§ The problem
What is needed is an exact copy of the entries, with the pictures excluded.

§ Raw data
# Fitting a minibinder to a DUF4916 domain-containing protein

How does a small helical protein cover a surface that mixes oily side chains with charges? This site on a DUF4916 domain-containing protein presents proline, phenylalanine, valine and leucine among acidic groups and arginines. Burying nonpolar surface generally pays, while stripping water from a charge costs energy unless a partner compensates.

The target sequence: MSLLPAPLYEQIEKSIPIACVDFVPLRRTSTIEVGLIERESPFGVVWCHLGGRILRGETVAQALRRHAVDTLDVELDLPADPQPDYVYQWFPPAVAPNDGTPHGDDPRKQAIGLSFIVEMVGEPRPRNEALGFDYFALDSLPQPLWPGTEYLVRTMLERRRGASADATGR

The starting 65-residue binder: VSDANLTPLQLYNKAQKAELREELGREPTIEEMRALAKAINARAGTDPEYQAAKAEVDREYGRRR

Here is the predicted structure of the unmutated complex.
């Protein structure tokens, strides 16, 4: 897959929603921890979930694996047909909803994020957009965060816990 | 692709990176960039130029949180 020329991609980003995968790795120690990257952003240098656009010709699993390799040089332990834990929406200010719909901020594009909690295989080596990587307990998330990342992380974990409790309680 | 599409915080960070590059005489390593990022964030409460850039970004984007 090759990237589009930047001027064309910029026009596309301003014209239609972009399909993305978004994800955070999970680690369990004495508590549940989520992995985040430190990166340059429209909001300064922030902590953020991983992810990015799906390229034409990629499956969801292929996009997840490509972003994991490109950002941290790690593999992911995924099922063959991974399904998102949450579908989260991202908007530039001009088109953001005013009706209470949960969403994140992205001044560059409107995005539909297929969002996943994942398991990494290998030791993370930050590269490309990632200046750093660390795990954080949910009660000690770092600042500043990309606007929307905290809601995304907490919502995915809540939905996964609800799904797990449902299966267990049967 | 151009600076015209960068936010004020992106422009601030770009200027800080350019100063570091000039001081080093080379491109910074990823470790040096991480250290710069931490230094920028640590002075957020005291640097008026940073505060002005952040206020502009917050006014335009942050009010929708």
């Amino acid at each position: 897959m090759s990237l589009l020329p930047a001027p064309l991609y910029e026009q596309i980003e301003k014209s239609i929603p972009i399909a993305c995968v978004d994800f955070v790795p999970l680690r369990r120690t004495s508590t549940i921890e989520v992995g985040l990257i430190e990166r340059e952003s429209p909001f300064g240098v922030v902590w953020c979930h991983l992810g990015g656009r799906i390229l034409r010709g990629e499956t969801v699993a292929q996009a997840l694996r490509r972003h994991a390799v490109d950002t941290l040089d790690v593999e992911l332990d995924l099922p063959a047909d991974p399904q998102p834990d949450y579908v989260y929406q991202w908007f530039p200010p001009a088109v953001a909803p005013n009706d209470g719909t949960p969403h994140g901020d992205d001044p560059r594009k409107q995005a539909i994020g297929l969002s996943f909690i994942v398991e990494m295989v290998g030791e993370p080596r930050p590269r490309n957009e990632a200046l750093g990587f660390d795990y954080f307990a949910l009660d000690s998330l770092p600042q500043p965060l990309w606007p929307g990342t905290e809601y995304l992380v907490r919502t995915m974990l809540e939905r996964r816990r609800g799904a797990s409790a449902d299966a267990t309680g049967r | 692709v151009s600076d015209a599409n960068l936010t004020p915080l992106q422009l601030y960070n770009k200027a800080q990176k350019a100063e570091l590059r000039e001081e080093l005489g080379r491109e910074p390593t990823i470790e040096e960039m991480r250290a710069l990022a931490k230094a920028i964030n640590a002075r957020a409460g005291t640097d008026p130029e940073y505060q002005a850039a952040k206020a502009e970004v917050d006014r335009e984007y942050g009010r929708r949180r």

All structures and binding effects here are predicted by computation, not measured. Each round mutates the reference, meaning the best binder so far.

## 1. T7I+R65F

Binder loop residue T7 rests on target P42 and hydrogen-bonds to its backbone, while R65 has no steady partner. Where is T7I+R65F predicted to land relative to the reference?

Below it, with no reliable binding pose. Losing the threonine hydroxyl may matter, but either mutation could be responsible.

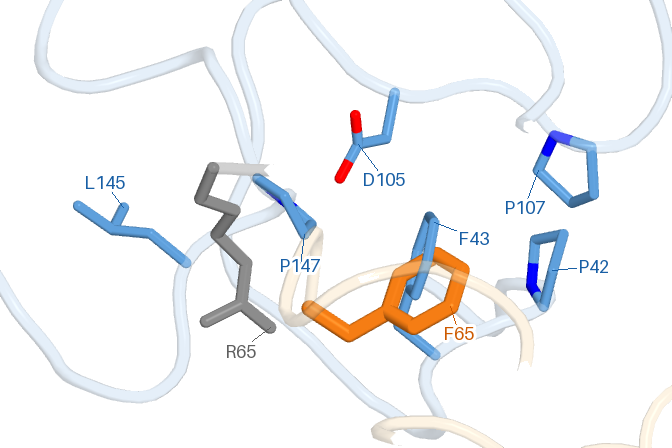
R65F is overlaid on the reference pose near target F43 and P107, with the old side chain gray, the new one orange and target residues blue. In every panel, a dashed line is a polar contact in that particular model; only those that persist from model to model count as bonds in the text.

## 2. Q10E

§ Result
# Fitting a minibinder to a DUF4916 domain-containing protein

How does a small helical protein cover a surface that mixes oily side chains with charges? This site on a DUF4916 domain-containing protein presents proline, phenylalanine, valine and leucine among acidic groups and arginines. Burying nonpolar surface generally pays, while stripping water from a charge costs energy unless a partner compensates.

The target sequence: MSLLPAPLYEQIEKSIPIACVDFVPLRRTSTIEVGLIERESPFGVVWCHLGGRILRGETVAQALRRHAVDTLDVELDLPADPQPDYVYQWFPPAVAPNDGTPHGDDPRKQAIGLSFIVEMVGEPRPRNEALGFDYFALDSLPQPLWPGTEYLVRTMLERRRGASADATGR

The starting 65-residue binder: VSDANLTPLQLYNKAQKAELREELGREPTIEEMRALAKAINARAGTDPEYQAAKAEVDREYGRRR

Here is the predicted structure of the unmutated complex.
């Protein structure tokens, strides 16, 4: 897959929603921890979930694996047909909803994020957009965060816990 | 692709990176960039130029949180 020329991609980003995968790795120690990257952003240098656009010709699993390799040089332990834990929406200010719909901020594009909690295989080596990587307990998330990342992380974990409790309680 | 599409915080960070590059005489390593990022964030409460850039970004984007 090759990237589009930047001027064309910029026009596309301003014209239609972009399909993305978004994800955070999970680690369990004495508590549940989520992995985040430190990166340059429209909001300064922030902590953020991983992810990015799906390229034409990629499956969801292929996009997840490509972003994991490109950002941290790690593999992911995924099922063959991974399904998102949450579908989260991202908007530039001009088109953001005013009706209470949960969403994140992205001044560059409107995005539909297929969002996943994942398991990494290998030791993370930050590269490309990632200046750093660390795990954080949910009660000690770092600042500043990309606007929307905290809601995304907490919502995915809540939905996964609800799904797990449902299966267990049967 | 151009600076015209960068936010004020992106422009601030770009200027800080350019100063570091000039001081080093080379491109910074990823470790040096991480250290710069931490230094920028640590002075957020005291640097008026940073505060002005952040206020502009917050006014335009942050009010929708």
């Amino acid at each position: 897959m090759s990237l589009l020329p930047a001027p064309l991609y910029e026009q596309i980003e301003k014209s239609i929603p972009i399909a993305c995968v978004d994800f955070v790795p999970l680690r369990r120690t004495s508590t549940i921890e989520v992995g985040l990257i430190e990166r340059e952003s429209p909001f300064g240098v922030v902590w953020c979930h991983l992810g990015g656009r799906i390229l034409r010709g990629e499956t969801v699993a292929q996009a997840l694996r490509r972003h994991a390799v490109d950002t941290l040089d790690v593999e992911l332990d995924l099922p063959a047909d991974p399904q998102p834990d949450y579908v989260y929406q991202w908007f530039p200010p001009a088109v953001a909803p005013n009706d209470g719909t949960p969403h994140g901020d992205d001044p560059r594009k409107q995005a539909i994020g297929l969002s996943f909690i994942v398991e990494m295989v290998g030791e993370p080596r930050p590269r490309n957009e990632a200046l750093g990587f660390d795990y954080f307990a949910l009660d000690s998330l770092p600042q500043p965060l990309w606007p929307g990342t905290e809601y995304l992380v907490r919502t995915m974990l809540e939905r996964r816990r609800g799904a797990s409790a449902d299966a267990t309680g049967r | 692709v151009s600076d015209a599409n960068l936010t004020p915080l992106q422009l601030y960070n770009k200027a800080q990176k350019a100063e570091l590059r000039e001081e080093l005489g080379r491109e910074p390593t990823i470790e040096e960039m991480r250290a710069l990022a931490k230094a920028i964030n640590a002075r957020a409460g005291t640097d008026p130029e940073y505060q002005a850039a952040k206020a502009e970004v917050d006014r335009e984007y942050g009010r929708r949180r």

All structures and binding effects here are predicted by computation, not measured. Each round mutates the reference, meaning the best binder so far.

## 1. T7I+R65F

Binder loop residue T7 rests on target P42 and hydrogen-bonds to its backbone, while R65 has no steady partner. Where is T7I+R65F predicted to land relative to the reference?

Below it, with no reliable binding pose. Losing the threonine hydroxyl may matter, but either mutation could be responsible.

R65F is overlaid on the reference pose near target F43 and P107, with the old side chain gray, the new one orange and target residues blue. In every panel, a dashed line is a polar contact in that particular model; only those that persist from model to model count as bonds in the text.

## 2. Q10E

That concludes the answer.